O que não fazer ao investir em 2020? Saiba quais erros não cometer

Augusto Luiz Pellicer*

14 de fevereiro de 2020 | 05h30

Augusto Luiz Pellicer. FOTO: DIVULGAÇÃO

O primeiro mês do ano já se encerrou e com isso fica a reflexão quanto a quais promessas de ano novo ainda devem seguir com projetos e possíveis execuções, e quais outros tantos vão ficar apenas no papel.

O mercado financeiro no nosso país está passando por um momento único, a economia como um todo está desabrochando sob um novo aspecto, que pode ser encarado sob diferentes lentes, como um momento positivo e ao mesmo tempo incerto e volátil. A taxa básica de juros na economia (Selic) permanece em sua mínima histórica, mirando ainda mais uma queda de 4,5% ao ano para 4,25%, de acordo com o relatório Focus (BCB).

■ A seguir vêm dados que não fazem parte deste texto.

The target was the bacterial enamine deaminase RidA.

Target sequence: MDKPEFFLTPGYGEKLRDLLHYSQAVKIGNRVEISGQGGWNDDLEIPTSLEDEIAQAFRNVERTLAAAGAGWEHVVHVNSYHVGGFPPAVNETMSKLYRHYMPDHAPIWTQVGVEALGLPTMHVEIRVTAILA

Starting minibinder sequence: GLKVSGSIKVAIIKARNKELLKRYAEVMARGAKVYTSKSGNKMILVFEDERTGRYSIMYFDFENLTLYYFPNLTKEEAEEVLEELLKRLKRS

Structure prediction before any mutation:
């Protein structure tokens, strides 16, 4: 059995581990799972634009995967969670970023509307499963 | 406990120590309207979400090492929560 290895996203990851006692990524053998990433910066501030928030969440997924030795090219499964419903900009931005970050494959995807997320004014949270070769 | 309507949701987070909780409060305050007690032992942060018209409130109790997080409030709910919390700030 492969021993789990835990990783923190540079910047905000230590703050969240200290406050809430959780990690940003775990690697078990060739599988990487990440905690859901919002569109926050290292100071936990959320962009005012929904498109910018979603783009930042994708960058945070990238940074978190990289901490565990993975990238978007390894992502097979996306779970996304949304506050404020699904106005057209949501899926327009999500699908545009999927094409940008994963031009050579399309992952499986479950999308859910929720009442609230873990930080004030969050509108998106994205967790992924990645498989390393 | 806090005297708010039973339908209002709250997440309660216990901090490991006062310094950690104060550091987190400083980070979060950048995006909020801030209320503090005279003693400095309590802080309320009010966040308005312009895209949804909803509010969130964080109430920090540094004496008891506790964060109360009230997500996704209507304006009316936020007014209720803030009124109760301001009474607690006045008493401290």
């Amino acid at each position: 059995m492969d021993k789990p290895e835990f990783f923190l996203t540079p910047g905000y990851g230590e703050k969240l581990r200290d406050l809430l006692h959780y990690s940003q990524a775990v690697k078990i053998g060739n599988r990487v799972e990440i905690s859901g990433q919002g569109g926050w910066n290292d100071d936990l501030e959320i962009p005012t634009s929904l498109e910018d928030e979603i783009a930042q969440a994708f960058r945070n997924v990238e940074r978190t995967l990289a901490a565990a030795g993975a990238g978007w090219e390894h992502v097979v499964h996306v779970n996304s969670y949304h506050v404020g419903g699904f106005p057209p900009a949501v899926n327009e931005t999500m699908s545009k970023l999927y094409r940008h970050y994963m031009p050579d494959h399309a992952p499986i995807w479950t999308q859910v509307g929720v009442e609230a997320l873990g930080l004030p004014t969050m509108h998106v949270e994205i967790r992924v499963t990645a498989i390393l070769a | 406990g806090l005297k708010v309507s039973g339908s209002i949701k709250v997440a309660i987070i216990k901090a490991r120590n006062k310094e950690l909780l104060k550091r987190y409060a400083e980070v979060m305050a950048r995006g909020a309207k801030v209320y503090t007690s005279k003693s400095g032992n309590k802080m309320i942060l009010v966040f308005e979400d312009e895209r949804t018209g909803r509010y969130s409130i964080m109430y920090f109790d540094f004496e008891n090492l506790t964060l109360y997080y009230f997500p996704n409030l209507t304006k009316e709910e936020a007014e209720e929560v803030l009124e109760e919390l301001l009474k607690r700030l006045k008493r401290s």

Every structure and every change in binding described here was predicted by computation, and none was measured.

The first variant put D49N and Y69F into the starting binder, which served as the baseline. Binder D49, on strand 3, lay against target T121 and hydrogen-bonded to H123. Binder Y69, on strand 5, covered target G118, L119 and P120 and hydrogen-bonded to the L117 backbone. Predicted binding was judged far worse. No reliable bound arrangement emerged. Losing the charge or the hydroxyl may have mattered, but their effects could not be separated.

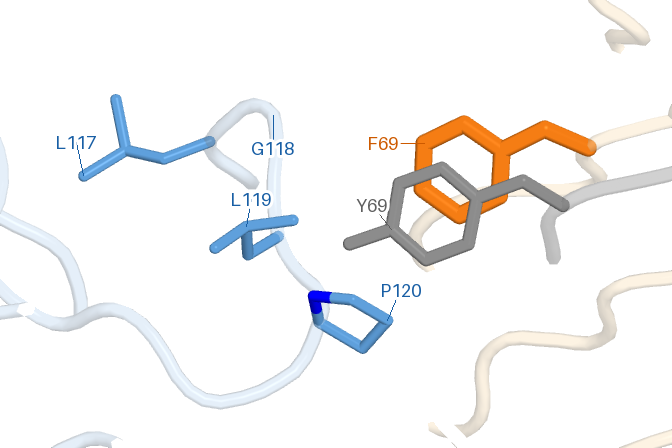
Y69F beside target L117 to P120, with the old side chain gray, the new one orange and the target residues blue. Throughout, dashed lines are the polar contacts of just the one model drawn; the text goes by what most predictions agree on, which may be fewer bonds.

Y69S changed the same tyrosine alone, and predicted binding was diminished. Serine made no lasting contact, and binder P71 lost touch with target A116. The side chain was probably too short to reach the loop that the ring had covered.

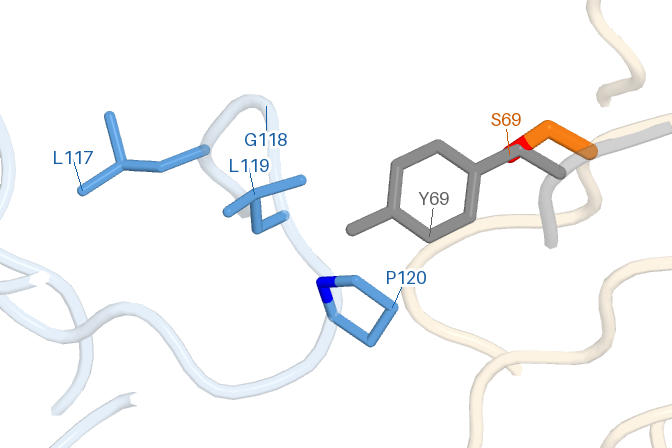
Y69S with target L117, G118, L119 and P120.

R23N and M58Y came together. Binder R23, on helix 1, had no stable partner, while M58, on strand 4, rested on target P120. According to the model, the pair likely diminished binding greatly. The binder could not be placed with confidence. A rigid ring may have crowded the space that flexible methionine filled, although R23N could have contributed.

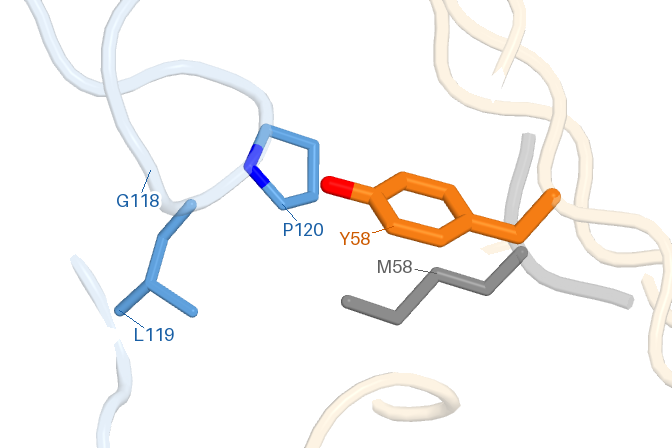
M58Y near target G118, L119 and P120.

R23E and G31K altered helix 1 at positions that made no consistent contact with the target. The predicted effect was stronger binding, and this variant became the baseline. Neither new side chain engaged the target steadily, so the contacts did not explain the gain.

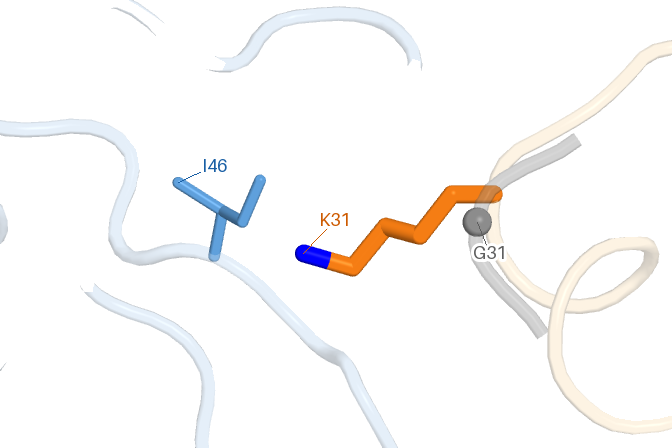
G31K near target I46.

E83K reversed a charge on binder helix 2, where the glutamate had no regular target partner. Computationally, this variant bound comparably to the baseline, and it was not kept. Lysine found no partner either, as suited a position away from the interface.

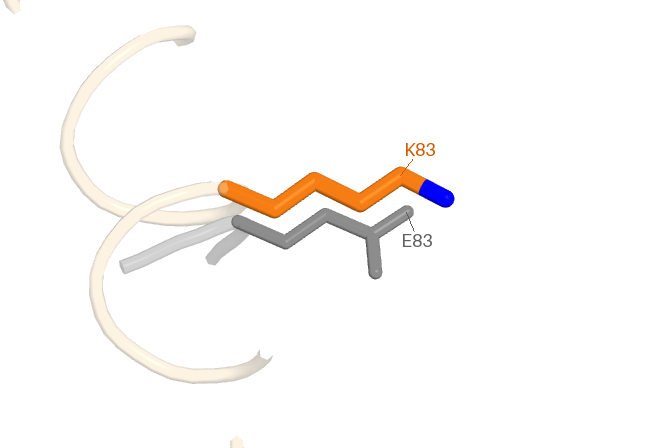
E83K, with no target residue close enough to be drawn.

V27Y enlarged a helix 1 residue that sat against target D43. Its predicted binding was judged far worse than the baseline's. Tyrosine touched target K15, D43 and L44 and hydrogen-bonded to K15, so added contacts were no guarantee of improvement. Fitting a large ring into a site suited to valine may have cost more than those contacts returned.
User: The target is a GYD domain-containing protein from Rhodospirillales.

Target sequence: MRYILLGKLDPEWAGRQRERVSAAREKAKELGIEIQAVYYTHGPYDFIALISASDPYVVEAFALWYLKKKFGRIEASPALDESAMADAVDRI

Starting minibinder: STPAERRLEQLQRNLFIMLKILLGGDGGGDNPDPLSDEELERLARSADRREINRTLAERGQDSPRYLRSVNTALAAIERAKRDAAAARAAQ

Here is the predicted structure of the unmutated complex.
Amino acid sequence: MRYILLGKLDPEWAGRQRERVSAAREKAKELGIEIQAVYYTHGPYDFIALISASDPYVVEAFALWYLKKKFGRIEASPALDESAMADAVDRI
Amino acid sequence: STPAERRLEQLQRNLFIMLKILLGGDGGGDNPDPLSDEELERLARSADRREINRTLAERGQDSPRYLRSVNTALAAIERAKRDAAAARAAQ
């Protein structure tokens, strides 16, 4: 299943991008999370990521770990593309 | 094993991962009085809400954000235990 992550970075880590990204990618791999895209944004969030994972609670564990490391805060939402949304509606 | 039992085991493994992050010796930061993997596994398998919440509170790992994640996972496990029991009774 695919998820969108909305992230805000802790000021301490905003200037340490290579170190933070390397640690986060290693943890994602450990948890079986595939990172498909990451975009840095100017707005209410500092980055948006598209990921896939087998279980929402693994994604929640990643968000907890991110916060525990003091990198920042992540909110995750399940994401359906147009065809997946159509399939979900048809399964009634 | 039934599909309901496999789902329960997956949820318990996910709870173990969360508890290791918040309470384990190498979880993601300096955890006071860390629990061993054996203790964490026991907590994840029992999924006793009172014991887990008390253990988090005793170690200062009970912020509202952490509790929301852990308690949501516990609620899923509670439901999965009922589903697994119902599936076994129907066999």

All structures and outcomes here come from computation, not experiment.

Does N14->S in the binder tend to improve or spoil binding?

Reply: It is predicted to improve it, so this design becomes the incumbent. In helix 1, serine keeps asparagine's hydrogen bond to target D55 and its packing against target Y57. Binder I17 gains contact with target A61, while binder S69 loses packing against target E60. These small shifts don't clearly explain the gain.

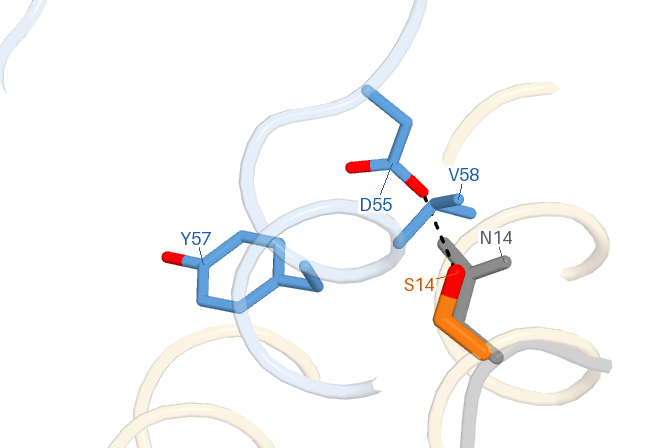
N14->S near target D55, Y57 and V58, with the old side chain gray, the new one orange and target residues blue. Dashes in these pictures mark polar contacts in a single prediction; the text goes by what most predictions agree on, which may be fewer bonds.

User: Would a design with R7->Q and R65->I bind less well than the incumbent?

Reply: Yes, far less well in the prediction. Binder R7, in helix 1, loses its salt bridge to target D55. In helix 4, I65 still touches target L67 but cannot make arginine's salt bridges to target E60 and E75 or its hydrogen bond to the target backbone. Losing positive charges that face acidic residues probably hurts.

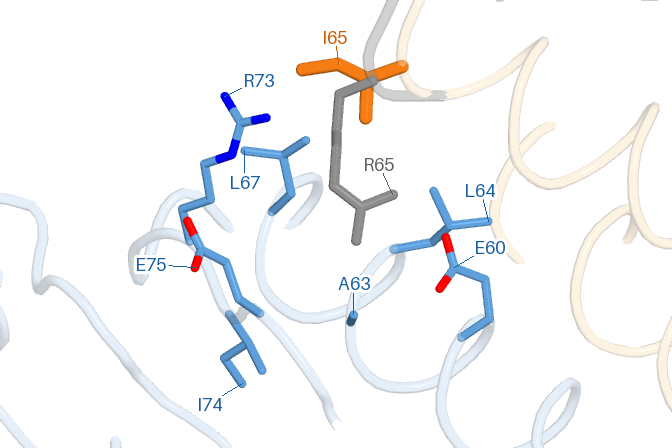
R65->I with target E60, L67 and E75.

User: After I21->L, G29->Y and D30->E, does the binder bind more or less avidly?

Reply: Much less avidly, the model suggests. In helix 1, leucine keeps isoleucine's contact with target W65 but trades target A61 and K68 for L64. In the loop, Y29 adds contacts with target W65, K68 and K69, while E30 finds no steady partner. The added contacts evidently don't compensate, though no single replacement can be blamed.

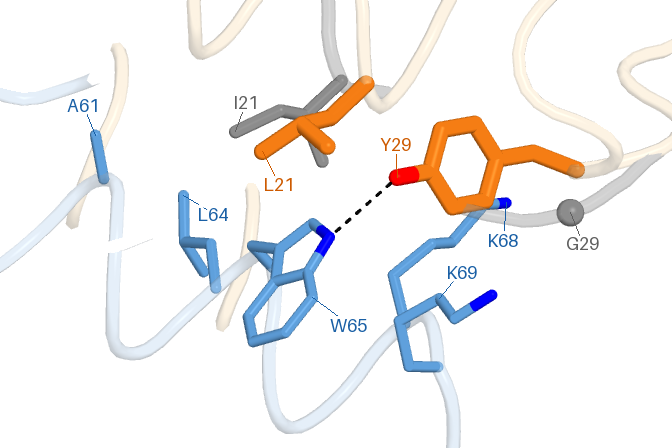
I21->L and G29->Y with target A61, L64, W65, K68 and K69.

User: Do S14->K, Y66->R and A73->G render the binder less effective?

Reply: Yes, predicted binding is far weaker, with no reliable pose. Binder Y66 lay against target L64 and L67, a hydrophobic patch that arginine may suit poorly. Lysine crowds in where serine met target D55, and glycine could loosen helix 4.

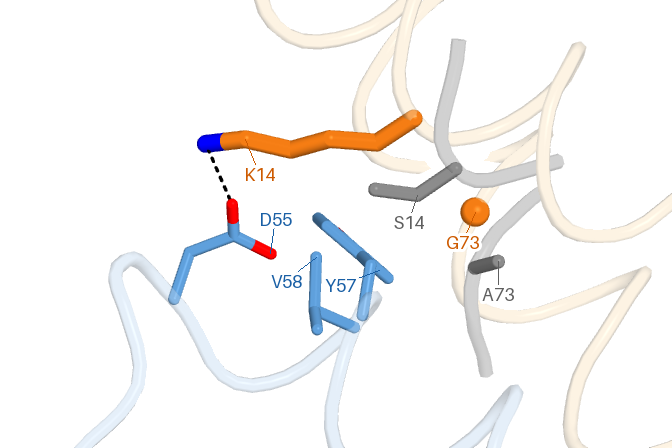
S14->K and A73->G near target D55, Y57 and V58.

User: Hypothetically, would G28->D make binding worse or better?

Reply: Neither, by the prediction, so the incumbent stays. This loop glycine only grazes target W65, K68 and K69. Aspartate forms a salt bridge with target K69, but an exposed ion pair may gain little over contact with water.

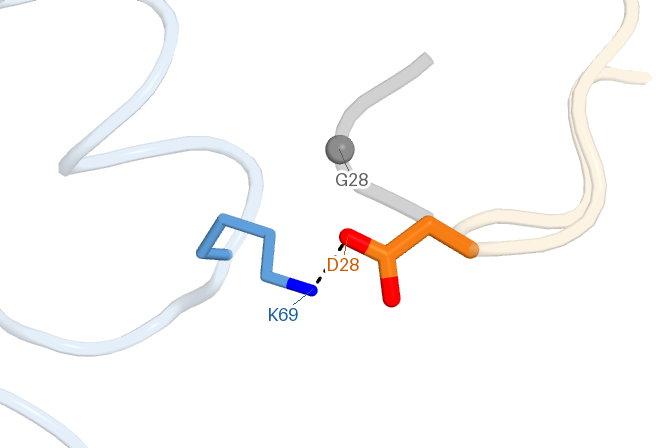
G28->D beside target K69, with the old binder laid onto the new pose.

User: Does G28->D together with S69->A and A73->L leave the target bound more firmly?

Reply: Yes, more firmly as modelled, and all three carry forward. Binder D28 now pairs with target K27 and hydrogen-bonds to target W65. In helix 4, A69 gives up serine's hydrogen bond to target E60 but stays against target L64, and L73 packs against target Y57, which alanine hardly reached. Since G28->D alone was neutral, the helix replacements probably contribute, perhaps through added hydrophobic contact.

A inflação (IPCA) permanece controlada em patamares próximos a 3,5% ao ano. Ainda assim, o desemprego continua em níveis dignos de nota, o crescimento econômico inicia o seu movimento a passos mais lentos do que o esperado, e o cenário político nacional e internacional permanece sendo a pauta das volatilidades dos mercados. E com isso, especialistas respondem todos os dias a perguntas do tipo: Como investir em 2020? Quero mencionar alguns dos erros que não devem ser cometidos ao realizar investimentos nesta nova década.

Evite a presunção da experiência. O cenário que o Brasil está passando é único, seja por conta dos movimentos de mercado ou pela tecnologia envolvida e a velocidade da informação. Sua experiência no mercado financeiro sem dúvida poderá auxiliar muito na tomada de decisão ao investir neste novo ano, porém, saiba que você está muito longe de possuir todas as respostas. Hoje mais do que nunca é imprescindível o aprendizado contínuo, portanto, leia todos os dias as notícias de mercado, informe-se diariamente quanto as novidades relacionadas a regulamentação de novos produtos ou novas formas de se interagir com os mesmos. E caso perceba que essa dinâmica não lhe apetece, saiba se apoiar em quem esteja dentro dessa rotina, seja através de um parceiro de negócios ou assessor de investimentos.

Conhece a ti mesmo, com profundidade. Sim, você já está bem habituado com esse aforismo, talvez não nesse contexto. Diariamente, me deparo com investidores que se julgam arrojados, ou conservadores e que respondem os seus questionários de perfil de investidor como tal, porém, por várias vezes, suas atitudes contrastam do resultado ali apresentado. Caso você tenha um perfil arrojado, compreenda o que ele é: Como você lida com as oscilações negativas em seu patrimônio? Como você encara a volatilidade de uma operação que tem a sua expectativa no longo e não no curto prazo? Você consegue ficar confortável quando o cenário do mercado foge além das análises, estudos e projeções? Reflita quanto a essas questões. E no contraponto, caso você seja conservador e saiba que a taxa de juros está em sua mínima histórica, é possível compreender que não irá receber muito além disso? Entende que quando os noticiários falarem dos recordes positivos ou negativos da bolsa, você estará fora disso? A sua carteira de investimentos será como uma caminhada no parque e isso tem os seus pontos positivos e negativos, mas você deve estar consciente disso.

A zona de conforto e a procrastinação vão tentar lhe manter sentado vendo os centavos crescendo a cada mês na poupança, mas você é maior do que isso. Saiba aproveitar as oportunidades desse momento, não deixe com que os vícios nos investimentos tradicionais, o impeça de alçar voos maiores. Aproveite o dia!